The task calls for the lines below from the line with "## Mutant 2" to the line with "What about Y32N combined with A50H?", both ends included, copied exactly, without any pictures.

*** Begin section ***

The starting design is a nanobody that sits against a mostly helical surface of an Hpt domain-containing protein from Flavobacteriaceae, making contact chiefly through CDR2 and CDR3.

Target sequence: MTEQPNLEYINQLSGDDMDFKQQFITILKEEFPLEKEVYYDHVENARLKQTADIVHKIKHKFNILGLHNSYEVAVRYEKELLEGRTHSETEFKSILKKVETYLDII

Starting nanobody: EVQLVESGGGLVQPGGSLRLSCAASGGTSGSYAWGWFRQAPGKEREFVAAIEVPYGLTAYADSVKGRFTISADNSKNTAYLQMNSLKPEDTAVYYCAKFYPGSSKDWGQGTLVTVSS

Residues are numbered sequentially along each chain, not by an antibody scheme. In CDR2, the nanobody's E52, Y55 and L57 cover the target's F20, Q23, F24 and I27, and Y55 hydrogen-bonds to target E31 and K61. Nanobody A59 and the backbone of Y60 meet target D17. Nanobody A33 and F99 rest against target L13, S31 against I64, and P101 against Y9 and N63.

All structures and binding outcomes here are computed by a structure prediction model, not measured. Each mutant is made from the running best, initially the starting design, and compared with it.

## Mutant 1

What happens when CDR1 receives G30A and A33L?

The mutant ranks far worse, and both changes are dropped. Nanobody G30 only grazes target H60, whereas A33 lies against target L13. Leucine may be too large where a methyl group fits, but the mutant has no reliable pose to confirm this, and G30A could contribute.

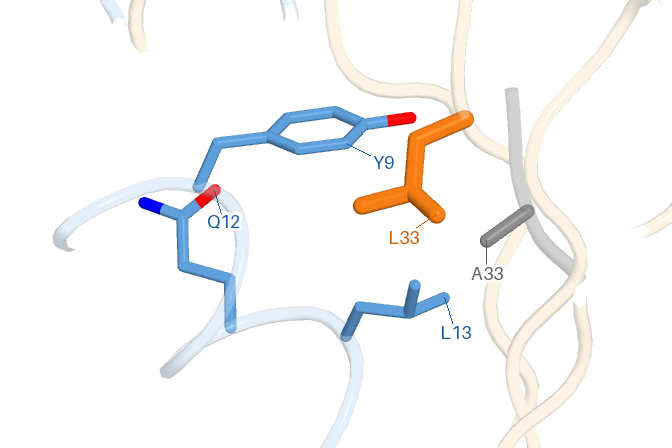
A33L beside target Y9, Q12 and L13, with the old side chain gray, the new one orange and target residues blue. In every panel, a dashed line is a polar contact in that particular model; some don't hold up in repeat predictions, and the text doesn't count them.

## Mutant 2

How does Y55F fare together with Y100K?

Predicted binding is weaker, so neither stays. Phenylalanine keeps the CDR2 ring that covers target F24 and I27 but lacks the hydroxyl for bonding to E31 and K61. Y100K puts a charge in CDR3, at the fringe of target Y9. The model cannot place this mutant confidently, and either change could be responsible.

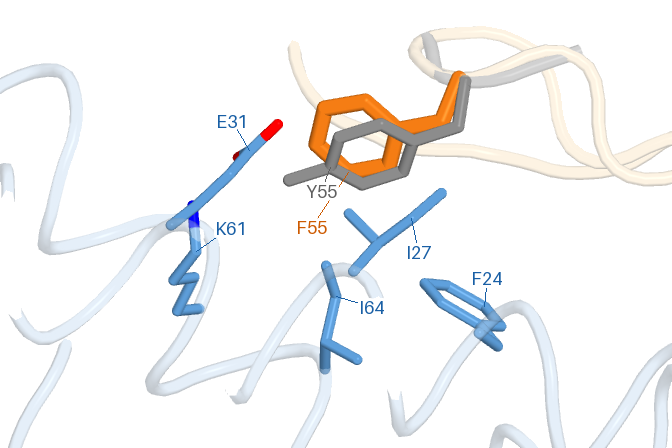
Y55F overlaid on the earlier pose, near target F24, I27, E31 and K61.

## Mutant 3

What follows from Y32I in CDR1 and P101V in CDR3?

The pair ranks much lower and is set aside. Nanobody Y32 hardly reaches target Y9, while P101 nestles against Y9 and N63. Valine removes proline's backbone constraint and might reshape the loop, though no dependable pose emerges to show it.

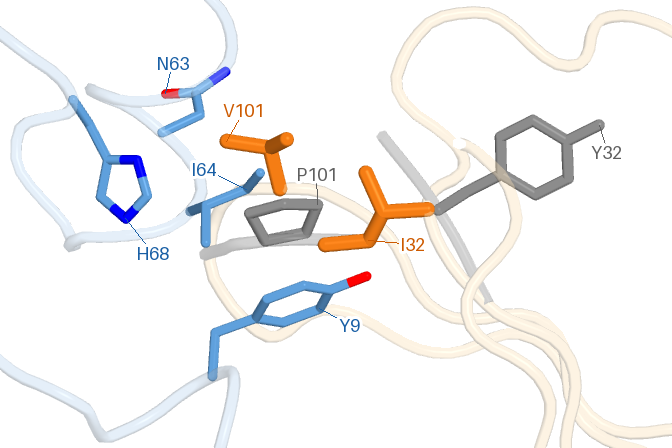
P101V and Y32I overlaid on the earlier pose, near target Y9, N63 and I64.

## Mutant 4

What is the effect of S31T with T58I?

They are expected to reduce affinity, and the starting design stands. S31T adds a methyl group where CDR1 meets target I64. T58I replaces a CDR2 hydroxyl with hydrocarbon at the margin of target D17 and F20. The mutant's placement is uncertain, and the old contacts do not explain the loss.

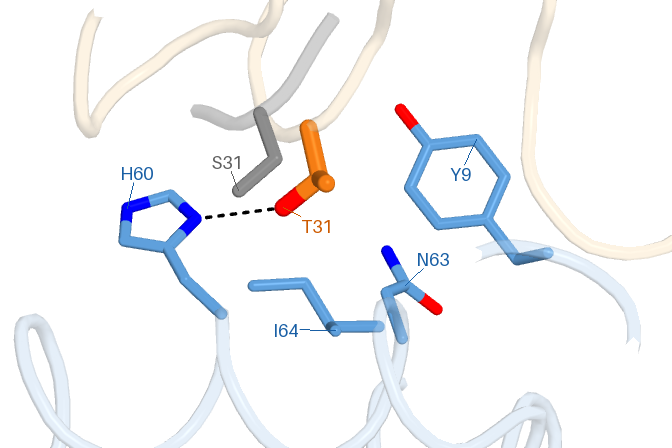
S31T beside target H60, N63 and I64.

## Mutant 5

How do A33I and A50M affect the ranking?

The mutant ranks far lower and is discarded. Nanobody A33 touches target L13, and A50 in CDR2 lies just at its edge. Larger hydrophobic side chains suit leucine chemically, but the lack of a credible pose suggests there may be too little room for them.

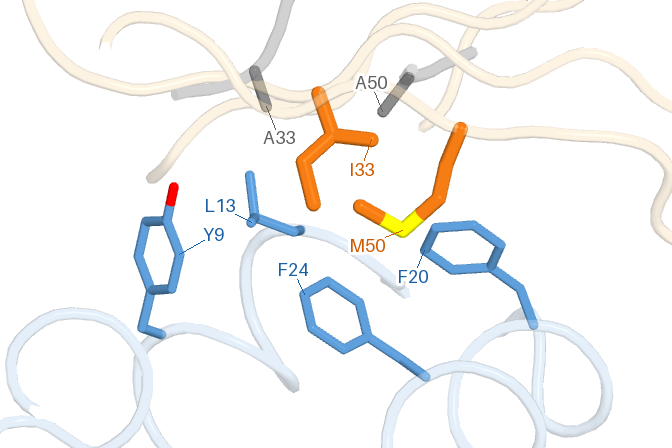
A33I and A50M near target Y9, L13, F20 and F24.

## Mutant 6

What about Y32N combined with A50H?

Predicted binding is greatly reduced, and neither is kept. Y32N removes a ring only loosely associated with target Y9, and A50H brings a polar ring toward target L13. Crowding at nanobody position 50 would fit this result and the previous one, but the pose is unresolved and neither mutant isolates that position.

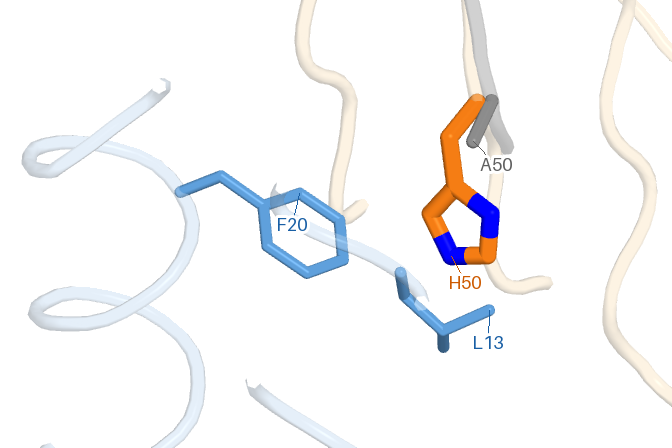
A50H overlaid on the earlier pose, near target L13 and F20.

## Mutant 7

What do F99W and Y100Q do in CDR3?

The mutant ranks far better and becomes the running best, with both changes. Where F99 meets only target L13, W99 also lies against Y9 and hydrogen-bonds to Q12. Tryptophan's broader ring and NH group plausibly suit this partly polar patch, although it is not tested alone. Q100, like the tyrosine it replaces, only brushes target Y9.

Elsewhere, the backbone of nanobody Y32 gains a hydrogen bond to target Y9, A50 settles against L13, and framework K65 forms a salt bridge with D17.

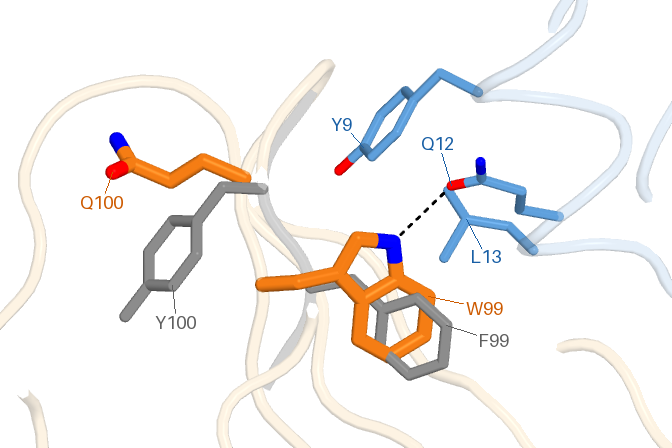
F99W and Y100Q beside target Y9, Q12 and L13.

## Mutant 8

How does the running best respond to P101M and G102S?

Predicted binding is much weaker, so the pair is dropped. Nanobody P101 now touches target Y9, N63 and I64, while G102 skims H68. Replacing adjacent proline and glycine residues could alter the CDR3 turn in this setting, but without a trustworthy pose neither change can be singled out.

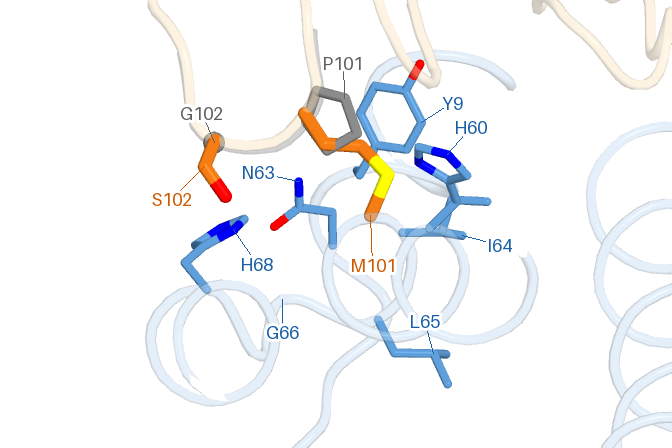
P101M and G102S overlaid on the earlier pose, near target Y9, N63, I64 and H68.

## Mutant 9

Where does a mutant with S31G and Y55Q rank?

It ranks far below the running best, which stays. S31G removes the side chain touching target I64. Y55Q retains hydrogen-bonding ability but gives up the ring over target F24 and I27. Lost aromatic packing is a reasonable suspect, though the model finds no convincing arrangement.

*** End section ***

[Exercise response]
## Mutant 2

How does Y55F fare together with Y100K?

Predicted binding is weaker, so neither stays. Phenylalanine keeps the CDR2 ring that covers target F24 and I27 but lacks the hydroxyl for bonding to E31 and K61. Y100K puts a charge in CDR3, at the fringe of target Y9. The model cannot place this mutant confidently, and either change could be responsible.

Y55F overlaid on the earlier pose, near target F24, I27, E31 and K61.

## Mutant 3

What follows from Y32I in CDR1 and P101V in CDR3?

The pair ranks much lower and is set aside. Nanobody Y32 hardly reaches target Y9, while P101 nestles against Y9 and N63. Valine removes proline's backbone constraint and might reshape the loop, though no dependable pose emerges to show it.

P101V and Y32I overlaid on the earlier pose, near target Y9, N63 and I64.

## Mutant 4

What is the effect of S31T with T58I?

They are expected to reduce affinity, and the starting design stands. S31T adds a methyl group where CDR1 meets target I64. T58I replaces a CDR2 hydroxyl with hydrocarbon at the margin of target D17 and F20. The mutant's placement is uncertain, and the old contacts do not explain the loss.

S31T beside target H60, N63 and I64.

## Mutant 5

How do A33I and A50M affect the ranking?

The mutant ranks far lower and is discarded. Nanobody A33 touches target L13, and A50 in CDR2 lies just at its edge. Larger hydrophobic side chains suit leucine chemically, but the lack of a credible pose suggests there may be too little room for them.

A33I and A50M near target Y9, L13, F20 and F24.

## Mutant 6

What about Y32N combined with A50H?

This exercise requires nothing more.